» ACTION ITEM
Your task is to copy every line of the entries that holds the word "first".

*** Begin section ***

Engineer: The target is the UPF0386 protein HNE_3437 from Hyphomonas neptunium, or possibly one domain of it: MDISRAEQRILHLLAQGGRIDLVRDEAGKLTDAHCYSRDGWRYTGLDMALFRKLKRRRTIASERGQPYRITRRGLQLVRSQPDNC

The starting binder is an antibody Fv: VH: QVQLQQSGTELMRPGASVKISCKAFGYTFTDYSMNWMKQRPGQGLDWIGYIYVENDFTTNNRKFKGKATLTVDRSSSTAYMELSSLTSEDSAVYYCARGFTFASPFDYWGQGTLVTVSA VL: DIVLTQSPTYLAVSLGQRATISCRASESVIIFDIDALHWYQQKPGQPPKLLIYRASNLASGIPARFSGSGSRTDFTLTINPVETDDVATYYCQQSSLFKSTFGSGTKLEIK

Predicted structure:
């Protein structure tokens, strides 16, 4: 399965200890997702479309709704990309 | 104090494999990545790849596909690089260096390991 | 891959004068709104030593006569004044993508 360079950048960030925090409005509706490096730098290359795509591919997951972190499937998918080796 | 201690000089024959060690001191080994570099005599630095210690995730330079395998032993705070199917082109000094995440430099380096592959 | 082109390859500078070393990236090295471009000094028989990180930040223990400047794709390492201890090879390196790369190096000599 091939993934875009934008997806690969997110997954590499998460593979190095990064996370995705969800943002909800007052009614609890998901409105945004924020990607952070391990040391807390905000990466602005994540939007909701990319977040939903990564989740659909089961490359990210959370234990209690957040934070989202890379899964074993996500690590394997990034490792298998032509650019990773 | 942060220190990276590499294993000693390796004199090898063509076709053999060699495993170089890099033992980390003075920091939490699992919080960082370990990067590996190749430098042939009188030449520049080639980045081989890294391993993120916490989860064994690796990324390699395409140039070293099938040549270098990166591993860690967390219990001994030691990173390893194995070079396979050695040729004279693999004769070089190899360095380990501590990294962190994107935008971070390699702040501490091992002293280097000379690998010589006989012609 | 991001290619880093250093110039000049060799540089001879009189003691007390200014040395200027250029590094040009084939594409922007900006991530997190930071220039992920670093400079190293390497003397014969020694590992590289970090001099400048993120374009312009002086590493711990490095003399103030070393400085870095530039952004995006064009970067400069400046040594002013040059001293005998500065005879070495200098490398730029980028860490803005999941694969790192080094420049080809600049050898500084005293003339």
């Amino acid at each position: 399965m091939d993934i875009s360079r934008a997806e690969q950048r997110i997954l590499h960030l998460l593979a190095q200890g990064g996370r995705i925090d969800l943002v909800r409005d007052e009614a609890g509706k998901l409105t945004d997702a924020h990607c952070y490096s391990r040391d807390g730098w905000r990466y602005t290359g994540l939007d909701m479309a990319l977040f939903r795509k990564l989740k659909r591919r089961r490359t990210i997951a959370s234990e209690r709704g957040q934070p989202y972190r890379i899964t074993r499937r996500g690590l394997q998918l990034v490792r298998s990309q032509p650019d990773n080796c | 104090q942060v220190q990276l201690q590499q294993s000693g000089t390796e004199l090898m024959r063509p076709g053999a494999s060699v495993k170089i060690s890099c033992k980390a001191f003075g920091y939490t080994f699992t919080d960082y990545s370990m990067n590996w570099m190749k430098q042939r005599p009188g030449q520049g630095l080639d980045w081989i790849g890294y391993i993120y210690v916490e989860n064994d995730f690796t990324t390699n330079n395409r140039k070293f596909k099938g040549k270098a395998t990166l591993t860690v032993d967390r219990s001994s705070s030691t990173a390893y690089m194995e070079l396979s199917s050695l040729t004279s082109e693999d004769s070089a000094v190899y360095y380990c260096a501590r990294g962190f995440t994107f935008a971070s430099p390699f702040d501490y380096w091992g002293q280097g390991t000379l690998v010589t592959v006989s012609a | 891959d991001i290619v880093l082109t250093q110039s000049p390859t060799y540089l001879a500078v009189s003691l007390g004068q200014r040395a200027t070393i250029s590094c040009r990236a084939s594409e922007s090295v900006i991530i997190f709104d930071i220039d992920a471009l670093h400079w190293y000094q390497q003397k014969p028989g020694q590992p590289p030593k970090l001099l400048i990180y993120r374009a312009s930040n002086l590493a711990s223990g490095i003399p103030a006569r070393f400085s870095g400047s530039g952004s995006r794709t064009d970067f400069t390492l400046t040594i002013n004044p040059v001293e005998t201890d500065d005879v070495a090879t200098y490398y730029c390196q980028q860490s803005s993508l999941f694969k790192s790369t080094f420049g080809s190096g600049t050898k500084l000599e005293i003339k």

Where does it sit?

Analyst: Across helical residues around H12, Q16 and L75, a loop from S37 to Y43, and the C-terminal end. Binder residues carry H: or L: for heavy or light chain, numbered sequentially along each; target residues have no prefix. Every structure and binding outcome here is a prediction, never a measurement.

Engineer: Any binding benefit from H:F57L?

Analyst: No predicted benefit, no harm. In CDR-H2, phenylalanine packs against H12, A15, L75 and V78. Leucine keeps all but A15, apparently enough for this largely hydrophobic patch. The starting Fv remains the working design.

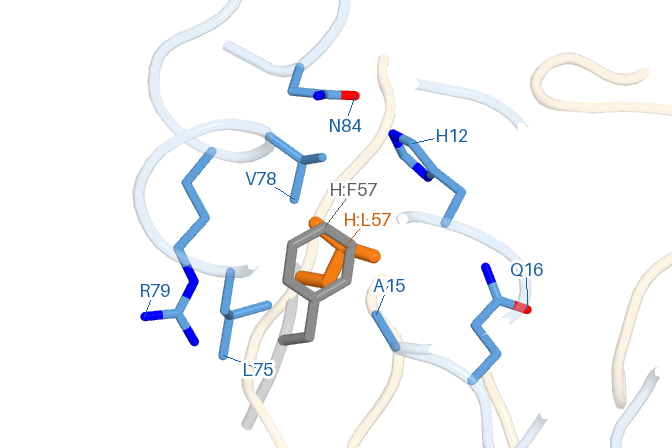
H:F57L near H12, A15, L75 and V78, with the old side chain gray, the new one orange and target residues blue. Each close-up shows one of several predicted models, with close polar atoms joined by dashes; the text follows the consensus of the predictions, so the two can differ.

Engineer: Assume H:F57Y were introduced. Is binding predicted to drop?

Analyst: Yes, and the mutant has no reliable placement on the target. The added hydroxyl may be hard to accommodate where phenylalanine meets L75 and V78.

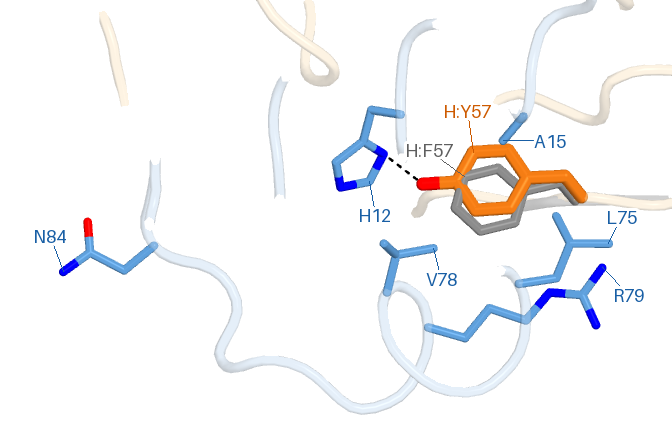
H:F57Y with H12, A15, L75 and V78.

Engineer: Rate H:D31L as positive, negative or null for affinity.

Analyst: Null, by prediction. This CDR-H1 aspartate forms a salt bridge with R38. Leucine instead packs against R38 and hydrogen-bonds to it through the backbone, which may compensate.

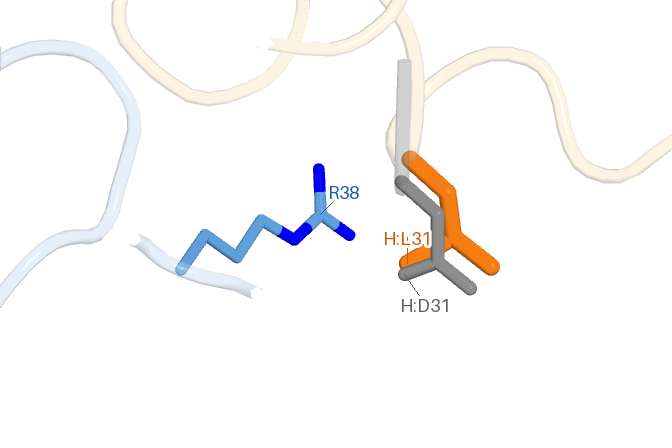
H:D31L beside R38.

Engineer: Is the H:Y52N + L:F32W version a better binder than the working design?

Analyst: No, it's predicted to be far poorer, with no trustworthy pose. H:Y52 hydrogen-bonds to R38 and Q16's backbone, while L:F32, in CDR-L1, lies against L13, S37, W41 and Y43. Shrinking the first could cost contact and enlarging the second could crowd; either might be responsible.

*** End section ***
*** Begin section ***

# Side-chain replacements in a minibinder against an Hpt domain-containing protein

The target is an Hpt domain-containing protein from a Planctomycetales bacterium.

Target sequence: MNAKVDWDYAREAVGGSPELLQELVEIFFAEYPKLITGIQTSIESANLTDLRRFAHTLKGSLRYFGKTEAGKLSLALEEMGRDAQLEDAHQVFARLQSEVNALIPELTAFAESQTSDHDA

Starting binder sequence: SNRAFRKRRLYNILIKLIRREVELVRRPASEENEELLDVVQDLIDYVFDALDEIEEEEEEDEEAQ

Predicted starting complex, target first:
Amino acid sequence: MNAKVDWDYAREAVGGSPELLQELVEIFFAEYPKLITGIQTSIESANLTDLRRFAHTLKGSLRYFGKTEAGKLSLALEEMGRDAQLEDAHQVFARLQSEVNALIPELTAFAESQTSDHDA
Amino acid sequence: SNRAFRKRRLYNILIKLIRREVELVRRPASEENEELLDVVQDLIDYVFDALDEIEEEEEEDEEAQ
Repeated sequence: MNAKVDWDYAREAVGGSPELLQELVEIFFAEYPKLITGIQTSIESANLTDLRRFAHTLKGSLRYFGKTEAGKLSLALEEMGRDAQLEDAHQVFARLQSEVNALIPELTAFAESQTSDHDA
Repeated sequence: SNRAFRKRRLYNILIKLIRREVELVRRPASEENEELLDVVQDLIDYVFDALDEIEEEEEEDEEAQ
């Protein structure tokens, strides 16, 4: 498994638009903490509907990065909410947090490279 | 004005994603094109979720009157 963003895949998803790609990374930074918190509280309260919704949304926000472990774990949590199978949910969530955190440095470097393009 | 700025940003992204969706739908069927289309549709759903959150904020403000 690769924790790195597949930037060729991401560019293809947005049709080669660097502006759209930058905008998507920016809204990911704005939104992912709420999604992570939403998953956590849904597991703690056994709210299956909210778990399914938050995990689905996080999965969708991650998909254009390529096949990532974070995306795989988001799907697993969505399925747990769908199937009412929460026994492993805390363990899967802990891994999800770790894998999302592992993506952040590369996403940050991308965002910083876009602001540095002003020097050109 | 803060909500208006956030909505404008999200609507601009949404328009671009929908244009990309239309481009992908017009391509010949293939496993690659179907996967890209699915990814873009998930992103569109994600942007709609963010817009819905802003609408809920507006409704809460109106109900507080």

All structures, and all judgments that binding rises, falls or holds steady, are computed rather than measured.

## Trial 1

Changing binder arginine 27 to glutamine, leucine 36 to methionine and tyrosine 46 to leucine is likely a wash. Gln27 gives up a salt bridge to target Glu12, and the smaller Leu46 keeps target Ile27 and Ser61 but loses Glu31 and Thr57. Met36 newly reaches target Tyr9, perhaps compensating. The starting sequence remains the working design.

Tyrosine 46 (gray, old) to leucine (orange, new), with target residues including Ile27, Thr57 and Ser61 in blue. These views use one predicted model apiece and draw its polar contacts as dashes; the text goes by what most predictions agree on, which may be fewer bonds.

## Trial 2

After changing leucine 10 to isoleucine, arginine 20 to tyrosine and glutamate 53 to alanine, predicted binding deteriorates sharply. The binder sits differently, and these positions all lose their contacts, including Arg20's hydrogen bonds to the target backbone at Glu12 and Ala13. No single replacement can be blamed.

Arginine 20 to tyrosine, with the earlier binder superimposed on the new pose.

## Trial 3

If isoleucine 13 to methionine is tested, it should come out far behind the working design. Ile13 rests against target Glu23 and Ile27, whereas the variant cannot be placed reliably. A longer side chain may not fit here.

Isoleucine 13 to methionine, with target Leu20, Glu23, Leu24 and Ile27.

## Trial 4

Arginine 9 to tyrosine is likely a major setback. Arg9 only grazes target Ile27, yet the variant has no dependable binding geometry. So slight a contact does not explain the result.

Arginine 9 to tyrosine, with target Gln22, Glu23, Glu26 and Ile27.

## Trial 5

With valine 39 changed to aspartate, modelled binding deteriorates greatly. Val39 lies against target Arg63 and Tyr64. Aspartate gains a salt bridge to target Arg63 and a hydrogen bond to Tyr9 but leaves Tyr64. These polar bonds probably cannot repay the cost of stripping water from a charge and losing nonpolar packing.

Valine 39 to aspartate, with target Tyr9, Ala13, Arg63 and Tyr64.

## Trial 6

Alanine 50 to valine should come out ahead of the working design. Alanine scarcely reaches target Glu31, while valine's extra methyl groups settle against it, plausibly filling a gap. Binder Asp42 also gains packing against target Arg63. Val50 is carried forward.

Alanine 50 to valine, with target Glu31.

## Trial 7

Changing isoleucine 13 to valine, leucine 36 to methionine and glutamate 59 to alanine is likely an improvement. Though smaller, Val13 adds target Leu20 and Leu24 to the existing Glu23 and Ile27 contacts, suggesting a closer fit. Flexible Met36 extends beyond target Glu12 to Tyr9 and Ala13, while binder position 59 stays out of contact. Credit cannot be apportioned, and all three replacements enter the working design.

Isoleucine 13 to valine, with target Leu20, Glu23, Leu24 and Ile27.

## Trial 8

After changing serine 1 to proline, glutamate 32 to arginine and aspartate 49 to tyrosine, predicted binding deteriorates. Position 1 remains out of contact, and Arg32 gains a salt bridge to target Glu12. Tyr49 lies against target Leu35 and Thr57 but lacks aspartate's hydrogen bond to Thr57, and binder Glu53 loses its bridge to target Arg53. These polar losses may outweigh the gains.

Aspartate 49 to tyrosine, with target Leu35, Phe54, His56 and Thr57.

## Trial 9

*** End section ***
*** Begin section ***

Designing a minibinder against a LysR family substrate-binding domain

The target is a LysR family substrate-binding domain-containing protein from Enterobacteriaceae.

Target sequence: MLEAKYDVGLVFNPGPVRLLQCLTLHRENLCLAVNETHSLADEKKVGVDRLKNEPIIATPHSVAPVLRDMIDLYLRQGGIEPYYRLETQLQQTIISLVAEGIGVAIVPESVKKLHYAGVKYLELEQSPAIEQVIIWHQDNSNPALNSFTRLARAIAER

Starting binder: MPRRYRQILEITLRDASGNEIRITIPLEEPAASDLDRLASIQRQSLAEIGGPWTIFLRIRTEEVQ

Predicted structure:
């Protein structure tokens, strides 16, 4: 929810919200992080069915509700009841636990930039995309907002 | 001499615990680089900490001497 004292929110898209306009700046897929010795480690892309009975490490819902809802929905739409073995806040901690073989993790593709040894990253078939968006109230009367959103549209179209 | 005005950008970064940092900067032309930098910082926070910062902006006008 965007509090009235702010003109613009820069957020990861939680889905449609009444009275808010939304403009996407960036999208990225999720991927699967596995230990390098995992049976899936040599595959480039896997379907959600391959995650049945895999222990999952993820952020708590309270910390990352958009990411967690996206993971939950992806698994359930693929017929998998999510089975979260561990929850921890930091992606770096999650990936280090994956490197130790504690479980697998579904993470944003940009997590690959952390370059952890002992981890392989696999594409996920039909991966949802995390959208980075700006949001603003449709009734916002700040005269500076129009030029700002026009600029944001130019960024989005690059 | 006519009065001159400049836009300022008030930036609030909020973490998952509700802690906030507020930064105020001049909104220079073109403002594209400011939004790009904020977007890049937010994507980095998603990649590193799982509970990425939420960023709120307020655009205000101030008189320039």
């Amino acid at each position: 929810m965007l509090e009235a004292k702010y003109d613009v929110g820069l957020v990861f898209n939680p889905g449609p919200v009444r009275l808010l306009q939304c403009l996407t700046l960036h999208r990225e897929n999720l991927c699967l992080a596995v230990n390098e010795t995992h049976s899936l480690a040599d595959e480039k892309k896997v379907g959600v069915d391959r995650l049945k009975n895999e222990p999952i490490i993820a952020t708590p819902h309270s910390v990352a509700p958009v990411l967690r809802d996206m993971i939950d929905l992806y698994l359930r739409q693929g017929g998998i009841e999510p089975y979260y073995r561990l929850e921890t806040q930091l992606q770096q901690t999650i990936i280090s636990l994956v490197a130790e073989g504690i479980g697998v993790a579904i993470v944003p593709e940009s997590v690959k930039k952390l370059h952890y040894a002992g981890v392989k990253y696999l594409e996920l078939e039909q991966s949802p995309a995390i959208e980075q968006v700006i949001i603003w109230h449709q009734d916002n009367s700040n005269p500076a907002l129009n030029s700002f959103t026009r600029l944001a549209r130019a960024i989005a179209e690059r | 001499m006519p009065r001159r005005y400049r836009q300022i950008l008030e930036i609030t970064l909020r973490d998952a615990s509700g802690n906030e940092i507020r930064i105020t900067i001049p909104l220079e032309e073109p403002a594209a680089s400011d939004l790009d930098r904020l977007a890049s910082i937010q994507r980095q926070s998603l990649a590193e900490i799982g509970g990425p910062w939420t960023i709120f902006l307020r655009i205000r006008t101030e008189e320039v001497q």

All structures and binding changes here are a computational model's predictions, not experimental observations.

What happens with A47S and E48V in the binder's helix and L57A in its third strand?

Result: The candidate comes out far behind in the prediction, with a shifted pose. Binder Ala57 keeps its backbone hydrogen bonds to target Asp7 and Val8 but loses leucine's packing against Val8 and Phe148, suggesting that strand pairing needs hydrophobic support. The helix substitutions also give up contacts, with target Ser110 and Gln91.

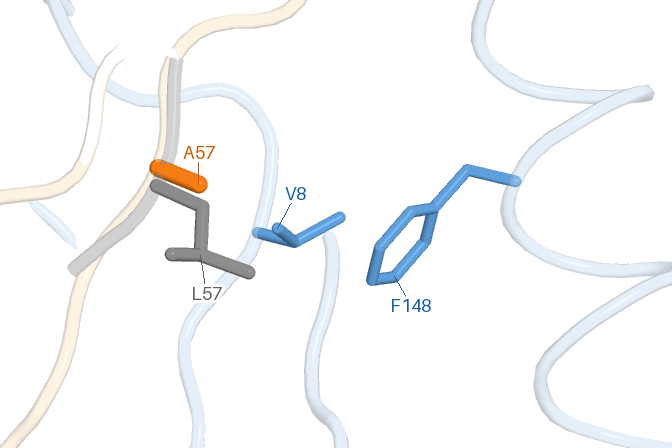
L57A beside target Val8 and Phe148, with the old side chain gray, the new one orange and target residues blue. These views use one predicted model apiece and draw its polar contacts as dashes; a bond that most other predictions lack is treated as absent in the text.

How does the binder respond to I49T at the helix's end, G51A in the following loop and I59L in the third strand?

*** End section ***

» ANSWER TO THIS TASK
Analyst: No, it's predicted to be far poorer, with no trustworthy pose. H:Y52 hydrogen-bonds to R38 and Q16's backbone, while L:F32, in CDR-L1, lies against L13, S37, W41 and Y43. Shrinking the first could cost contact and enlarging the second could crowd; either might be responsible.
Predicted starting complex, target first:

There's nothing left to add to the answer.